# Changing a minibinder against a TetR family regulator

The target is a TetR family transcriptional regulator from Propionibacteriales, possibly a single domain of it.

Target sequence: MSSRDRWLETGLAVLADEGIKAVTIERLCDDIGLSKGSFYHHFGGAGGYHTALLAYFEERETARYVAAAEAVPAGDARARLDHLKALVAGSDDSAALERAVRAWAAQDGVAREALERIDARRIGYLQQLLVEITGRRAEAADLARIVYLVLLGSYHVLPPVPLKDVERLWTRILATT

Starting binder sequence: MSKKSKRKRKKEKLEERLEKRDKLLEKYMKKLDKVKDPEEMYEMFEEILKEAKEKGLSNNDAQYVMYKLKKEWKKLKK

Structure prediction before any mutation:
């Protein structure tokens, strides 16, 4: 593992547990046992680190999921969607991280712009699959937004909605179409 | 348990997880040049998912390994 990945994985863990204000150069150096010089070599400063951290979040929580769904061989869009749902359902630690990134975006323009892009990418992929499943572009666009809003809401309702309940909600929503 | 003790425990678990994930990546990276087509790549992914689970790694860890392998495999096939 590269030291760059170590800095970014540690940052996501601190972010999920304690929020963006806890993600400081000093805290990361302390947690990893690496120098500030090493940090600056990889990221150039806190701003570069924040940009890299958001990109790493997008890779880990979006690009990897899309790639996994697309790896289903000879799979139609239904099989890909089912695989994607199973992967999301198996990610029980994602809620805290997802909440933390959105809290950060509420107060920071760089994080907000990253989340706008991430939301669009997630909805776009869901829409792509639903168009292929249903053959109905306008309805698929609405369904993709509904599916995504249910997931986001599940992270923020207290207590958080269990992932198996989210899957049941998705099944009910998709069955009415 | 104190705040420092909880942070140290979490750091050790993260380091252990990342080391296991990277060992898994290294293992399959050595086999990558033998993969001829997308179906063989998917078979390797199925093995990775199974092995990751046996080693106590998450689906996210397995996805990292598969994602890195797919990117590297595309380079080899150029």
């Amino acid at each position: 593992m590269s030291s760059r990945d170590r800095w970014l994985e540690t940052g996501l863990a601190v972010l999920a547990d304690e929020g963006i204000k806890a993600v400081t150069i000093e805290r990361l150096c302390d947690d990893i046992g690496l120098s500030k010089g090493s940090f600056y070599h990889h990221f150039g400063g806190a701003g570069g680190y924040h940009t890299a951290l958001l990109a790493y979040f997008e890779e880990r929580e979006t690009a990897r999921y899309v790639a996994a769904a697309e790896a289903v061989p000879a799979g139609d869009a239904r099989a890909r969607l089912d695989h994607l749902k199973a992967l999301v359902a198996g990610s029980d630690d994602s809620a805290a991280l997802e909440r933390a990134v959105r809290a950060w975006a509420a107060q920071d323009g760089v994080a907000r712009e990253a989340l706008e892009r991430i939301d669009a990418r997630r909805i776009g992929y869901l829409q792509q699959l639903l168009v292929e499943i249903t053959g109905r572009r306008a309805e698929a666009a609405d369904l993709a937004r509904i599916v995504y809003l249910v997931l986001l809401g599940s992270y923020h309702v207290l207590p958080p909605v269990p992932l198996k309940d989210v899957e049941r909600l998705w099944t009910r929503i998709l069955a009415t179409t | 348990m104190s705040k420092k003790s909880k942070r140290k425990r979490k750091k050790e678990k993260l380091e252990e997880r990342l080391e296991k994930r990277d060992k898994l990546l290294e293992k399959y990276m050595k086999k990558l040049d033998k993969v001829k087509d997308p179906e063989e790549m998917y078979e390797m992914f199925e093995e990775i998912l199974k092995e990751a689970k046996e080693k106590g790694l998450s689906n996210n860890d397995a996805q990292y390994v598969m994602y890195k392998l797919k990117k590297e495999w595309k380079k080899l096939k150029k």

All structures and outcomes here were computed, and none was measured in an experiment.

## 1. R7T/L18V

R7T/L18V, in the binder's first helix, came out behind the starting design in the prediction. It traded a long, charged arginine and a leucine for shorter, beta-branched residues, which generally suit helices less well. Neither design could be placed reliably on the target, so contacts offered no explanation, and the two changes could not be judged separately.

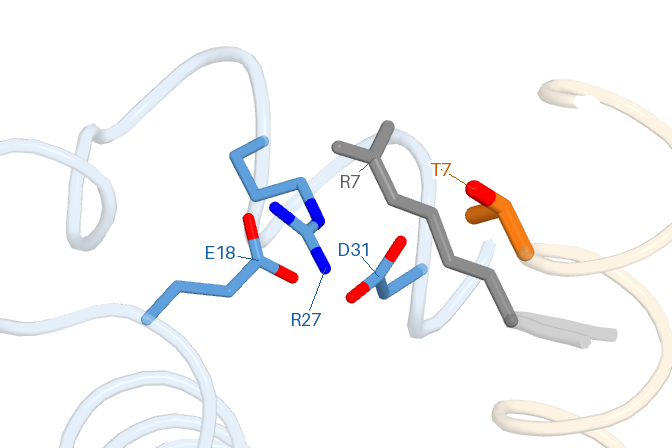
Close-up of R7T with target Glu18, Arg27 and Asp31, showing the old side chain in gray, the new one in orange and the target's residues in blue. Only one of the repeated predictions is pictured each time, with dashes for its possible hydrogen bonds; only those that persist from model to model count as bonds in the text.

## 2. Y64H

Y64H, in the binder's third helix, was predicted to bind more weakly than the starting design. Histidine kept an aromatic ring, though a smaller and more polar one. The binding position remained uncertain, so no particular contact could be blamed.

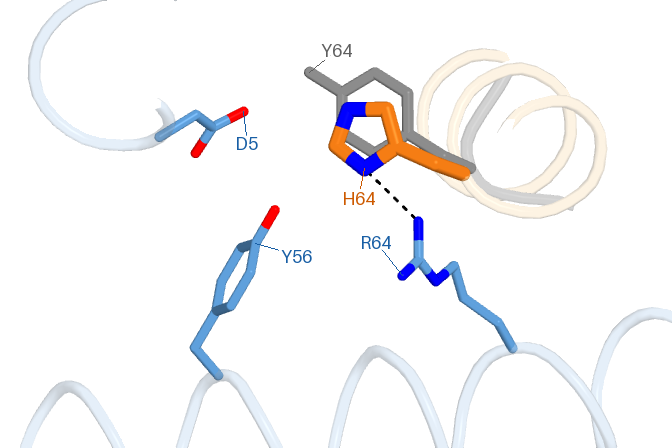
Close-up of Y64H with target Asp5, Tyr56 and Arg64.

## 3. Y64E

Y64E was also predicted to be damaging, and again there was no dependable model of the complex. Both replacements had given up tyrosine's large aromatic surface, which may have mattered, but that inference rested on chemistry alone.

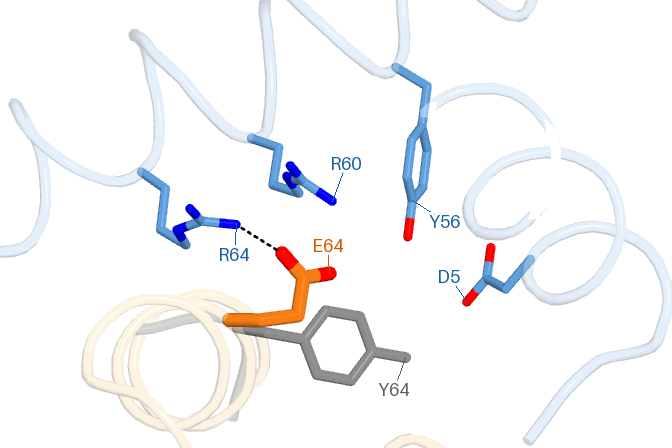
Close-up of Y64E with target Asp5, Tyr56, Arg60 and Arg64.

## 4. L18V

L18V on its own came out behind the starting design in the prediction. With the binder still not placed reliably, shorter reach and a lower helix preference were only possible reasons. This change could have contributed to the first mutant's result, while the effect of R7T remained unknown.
***
= YOUR ASSIGNMENT =
Nothing but the lines from the one containing "Close-up of R7T" through the last line of the data should appear in the answer, copied exactly, with pictures excluded.

= ANSWER FOR THE TASK =
Close-up of R7T with target Glu18, Arg27 and Asp31, showing the old side chain in gray, the new one in orange and the target's residues in blue. Only one of the repeated predictions is pictured each time, with dashes for its possible hydrogen bonds; only those that persist from model to model count as bonds in the text.

## 2. Y64H

Y64H, in the binder's third helix, was predicted to bind more weakly than the starting design. Histidine kept an aromatic ring, though a smaller and more polar one. The binding position remained uncertain, so no particular contact could be blamed.

Close-up of Y64H with target Asp5, Tyr56 and Arg64.

## 3. Y64E

Y64E was also predicted to be damaging, and again there was no dependable model of the complex. Both replacements had given up tyrosine's large aromatic surface, which may have mattered, but that inference rested on chemistry alone.

Close-up of Y64E with target Asp5, Tyr56, Arg60 and Arg64.

## 4. L18V

L18V on its own came out behind the starting design in the prediction. With the binder still not placed reliably, shorter reach and a lower helix preference were only possible reasons. This change could have contributed to the first mutant's result, while the effect of R7T remained unknown.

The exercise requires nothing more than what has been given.